Huang B E, Amos C I, Lin D Y
Department of Biostatistics, University of North Carolina, North Carolina 27599-7420, USA.
Genet Epidemiol. 2007 Dec;31(8):803-12. doi: 10.1002/gepi.20242.
The analysis of genomewide association studies requires methods that are both computationally feasible and statistically powerful. Given the large-scale collection of single nucleotide polymorphisms (SNPs), it is desirable to explore the information contained in their interrelationships. In particular, utilizing haplotypes rather than individual SNPs and accounting for correlations of polymorphisms in adjustment for multiple testing can lead to increased power. We present a statistically powerful and numerically efficient method based on sliding windows of adjacent SNPs to detect haplotype-disease association in genomewide studies. This method consists of an efficient algorithm to calculate a proper likelihood-ratio statistic for any given window of SNPs, along with an accurate and efficient Monte Carlo procedure to adjust for multiple testing. Simulation studies using the HapMap data showed that the proposed method performs well in realistic situations. We applied the new method to a case-control study on rheumatoid arthritis and identified several loci worthy of further investigations.

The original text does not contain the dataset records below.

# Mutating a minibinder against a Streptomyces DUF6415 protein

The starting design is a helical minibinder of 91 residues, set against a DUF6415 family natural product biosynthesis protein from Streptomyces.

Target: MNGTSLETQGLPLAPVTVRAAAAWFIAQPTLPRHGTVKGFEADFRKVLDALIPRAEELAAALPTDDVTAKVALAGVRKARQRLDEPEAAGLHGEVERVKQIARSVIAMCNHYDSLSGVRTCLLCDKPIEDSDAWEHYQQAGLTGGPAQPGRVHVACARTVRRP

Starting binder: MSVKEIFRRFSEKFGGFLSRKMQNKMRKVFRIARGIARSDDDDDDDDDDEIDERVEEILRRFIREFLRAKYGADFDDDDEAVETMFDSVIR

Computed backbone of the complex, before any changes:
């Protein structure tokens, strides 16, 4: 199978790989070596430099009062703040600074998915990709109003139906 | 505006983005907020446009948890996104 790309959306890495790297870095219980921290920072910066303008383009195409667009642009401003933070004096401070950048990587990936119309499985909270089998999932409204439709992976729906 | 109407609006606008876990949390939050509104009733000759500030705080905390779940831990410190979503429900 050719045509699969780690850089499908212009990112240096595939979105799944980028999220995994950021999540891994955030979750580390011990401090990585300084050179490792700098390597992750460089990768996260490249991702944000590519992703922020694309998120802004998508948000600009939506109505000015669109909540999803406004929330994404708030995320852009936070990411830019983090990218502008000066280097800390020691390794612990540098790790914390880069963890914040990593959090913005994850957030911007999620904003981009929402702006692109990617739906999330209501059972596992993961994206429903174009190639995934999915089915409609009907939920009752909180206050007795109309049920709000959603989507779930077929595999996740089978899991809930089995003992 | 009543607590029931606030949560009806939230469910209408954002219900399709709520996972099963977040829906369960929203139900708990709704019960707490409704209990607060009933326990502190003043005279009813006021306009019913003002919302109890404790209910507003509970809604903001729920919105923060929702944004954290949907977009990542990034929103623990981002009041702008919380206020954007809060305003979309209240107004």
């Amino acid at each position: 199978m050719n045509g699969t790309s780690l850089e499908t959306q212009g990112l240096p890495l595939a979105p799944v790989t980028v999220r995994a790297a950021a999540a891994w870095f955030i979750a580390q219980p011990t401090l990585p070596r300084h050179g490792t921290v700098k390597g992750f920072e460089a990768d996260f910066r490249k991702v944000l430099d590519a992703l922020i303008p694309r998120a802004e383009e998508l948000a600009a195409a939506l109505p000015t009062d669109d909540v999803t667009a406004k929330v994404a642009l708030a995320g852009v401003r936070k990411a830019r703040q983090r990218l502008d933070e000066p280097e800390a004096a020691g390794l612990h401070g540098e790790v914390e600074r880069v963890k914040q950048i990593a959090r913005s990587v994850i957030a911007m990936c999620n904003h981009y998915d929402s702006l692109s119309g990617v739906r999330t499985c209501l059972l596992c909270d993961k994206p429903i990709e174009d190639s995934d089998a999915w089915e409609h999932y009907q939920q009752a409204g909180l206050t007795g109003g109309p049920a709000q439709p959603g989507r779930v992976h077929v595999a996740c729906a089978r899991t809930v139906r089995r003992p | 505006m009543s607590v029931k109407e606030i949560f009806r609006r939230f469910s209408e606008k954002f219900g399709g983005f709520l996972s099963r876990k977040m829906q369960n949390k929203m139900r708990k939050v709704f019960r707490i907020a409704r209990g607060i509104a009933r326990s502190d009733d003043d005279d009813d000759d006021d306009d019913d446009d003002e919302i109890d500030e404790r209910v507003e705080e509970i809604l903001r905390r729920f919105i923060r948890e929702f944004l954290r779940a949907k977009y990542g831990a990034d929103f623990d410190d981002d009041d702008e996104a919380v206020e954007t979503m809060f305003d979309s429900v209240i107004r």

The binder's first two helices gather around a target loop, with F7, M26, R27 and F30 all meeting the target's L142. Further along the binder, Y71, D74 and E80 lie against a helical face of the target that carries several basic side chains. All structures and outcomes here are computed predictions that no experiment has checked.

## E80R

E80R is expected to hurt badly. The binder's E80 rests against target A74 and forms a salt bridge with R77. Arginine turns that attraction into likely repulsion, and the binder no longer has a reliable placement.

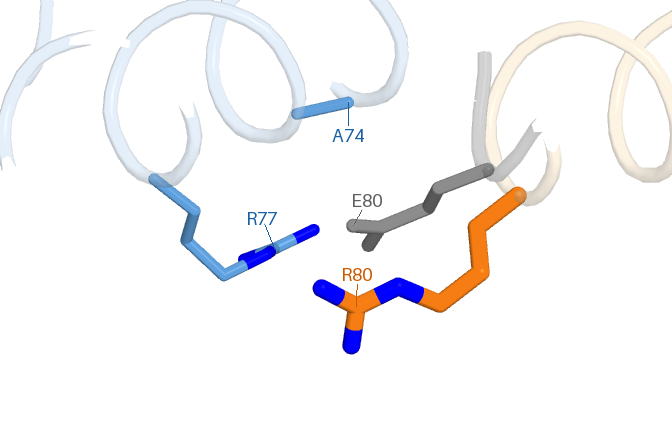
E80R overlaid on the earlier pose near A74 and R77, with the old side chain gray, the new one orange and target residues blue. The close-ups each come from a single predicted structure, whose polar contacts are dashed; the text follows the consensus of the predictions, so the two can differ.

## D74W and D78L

全基因组关联研究的分析需要计算上可行且统计效力强大的方法。鉴于单核苷酸多态性(SNP)的大规模收集,探索其相互关系中包含的信息是很有必要的。特别是,利用单倍型而非单个SNP,并在多重检验校正中考虑多态性的相关性,可提高检验效能。我们提出了一种基于相邻SNP滑动窗口的统计效力强大且数值高效的方法,用于在全基因组研究中检测单倍型与疾病的关联。该方法包括一个高效算法,用于为任何给定的SNP窗口计算适当的似然比统计量,以及一个准确高效的蒙特卡罗程序,用于校正多重检验。使用HapMap数据进行的模拟研究表明,所提出的方法在实际情况下表现良好。我们将新方法应用于一项类风湿性关节炎的病例对照研究,并确定了几个值得进一步研究的基因座。